Twelve complications were observed in the MC crown group (9-esthetic, 2-technical and 1-biological). In comparison, 2 complications in the LDGC CAD-CAM crown group were observed (1-technical and 1-esthetic). The 6-year cumulative survival rates for MC crowns and LDGC CAD-CAM were 90.8% and 96%, respectively, whereas the success rates were 83.4% and 96%, respectively. Overall, patients preferred the esthetic outcomes of LDGC CAD-CAM crowns over MC crowns.
The high survival and success rates, low number of complications, and the high level of patients' acceptance of monolithic LDGC CAD-CAM crowns lend them well as predictable and viable alternatives to the "gold standard" MC crowns.
评估博士前学生制作的整体式计算机辅助设计与计算机辅助制造(CAD-CAM)二硅酸锂玻璃陶瓷(LDGC)全冠和金属陶瓷(MC)全冠的临床性能。本研究还评估了患者和提供者相关因素对其临床性能的影响以及患者对这些类型全冠的偏好。
回顾性检查了25例接受博士前学生制作的50个全冠(25个LDGC CAD-CAM全冠和25个MC全冠)的患者。LDGC CAD-CAM全冠使用CEREC Bluecam系统在内部进行研磨,并用RelyX Unicem或Calibra Esthetic树脂水门汀粘固。MC全冠用RelyX Unicem水门汀粘固。按照改良的加利福尼亚牙科协会(CDA)标准对全冠及其支持的牙周结构进行临床评估。使用视觉模拟量表(VAS)记录患者的偏好。结果采用对数秩检验、Pearson卡方检验和Kaplan-Meier生存分析进行统计学分析。

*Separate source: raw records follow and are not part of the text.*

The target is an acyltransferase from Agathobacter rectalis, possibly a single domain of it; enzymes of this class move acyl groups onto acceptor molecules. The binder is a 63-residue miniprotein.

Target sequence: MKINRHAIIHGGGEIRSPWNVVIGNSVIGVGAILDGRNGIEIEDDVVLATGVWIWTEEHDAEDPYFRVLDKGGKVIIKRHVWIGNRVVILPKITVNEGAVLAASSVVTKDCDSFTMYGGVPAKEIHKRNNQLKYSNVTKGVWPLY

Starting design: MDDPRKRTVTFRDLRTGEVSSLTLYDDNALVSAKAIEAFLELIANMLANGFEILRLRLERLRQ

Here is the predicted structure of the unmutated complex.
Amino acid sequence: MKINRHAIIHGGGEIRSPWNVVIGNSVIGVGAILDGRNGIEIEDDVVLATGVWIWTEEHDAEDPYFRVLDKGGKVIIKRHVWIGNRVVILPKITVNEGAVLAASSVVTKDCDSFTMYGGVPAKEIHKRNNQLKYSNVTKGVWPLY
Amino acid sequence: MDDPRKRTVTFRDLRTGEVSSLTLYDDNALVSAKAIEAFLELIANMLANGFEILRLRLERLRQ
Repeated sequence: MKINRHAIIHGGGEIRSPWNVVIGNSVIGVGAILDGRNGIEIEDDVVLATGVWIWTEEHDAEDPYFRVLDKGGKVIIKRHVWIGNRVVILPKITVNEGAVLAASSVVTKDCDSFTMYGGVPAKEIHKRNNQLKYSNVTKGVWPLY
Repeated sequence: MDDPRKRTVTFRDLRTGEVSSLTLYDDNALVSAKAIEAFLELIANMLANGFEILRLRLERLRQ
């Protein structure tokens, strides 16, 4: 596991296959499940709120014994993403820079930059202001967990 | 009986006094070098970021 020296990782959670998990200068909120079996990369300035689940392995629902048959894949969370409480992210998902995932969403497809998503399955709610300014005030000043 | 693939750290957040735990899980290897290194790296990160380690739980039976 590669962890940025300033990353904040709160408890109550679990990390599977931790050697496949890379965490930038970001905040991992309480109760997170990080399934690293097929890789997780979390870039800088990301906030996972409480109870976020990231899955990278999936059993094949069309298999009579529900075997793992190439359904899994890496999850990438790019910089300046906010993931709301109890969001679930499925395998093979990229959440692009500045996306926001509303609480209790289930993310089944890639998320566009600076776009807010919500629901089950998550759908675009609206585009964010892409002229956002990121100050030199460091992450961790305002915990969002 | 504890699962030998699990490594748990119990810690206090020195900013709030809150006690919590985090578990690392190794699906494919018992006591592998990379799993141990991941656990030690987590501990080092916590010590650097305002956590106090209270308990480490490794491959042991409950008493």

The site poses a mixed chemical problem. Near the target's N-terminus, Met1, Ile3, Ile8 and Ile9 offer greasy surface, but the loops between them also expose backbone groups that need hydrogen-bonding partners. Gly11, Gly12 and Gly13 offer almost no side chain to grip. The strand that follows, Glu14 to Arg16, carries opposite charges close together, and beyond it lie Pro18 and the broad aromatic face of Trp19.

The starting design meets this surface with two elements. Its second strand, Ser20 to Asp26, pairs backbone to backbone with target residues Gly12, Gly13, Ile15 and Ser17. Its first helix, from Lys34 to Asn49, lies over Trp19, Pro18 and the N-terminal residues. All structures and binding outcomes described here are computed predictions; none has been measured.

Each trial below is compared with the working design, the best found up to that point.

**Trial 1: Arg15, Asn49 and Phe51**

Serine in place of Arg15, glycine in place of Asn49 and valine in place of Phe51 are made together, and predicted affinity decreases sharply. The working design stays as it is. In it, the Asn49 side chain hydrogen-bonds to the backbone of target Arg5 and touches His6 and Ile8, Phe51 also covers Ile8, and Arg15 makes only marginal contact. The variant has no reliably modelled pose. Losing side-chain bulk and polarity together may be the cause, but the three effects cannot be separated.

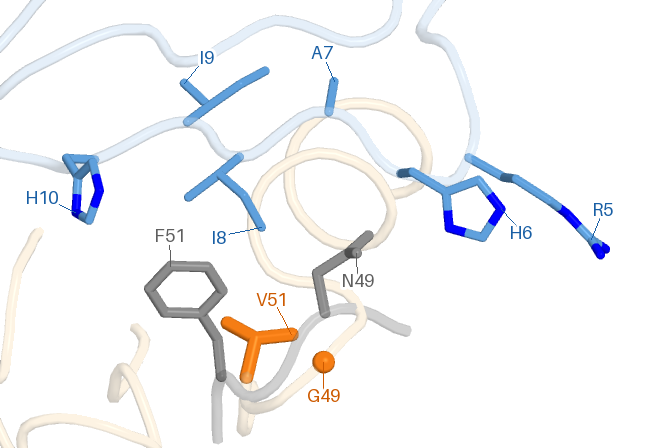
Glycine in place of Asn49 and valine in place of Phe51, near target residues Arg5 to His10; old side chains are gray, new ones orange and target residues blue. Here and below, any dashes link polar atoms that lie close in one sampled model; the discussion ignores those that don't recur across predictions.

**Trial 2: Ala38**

MC全冠组观察到12例并发症(9例美学相关、2例技术相关和1例生物学相关)。相比之下,LDGC CAD-CAM全冠组观察到2例并发症(1例技术相关和1例美学相关)。MC全冠和LDGC CAD-CAM全冠的6年累积生存率分别为90.8%和96%,而成功率分别为83.4%和96%。总体而言,患者更喜欢LDGC CAD-CAM全冠的美学效果而非MC全冠。
整体式LDGC CAD-CAM全冠的高生存率和成功率、低并发症数量以及患者的高接受度使其成为“金标准”MC全冠的可预测且可行的替代方案。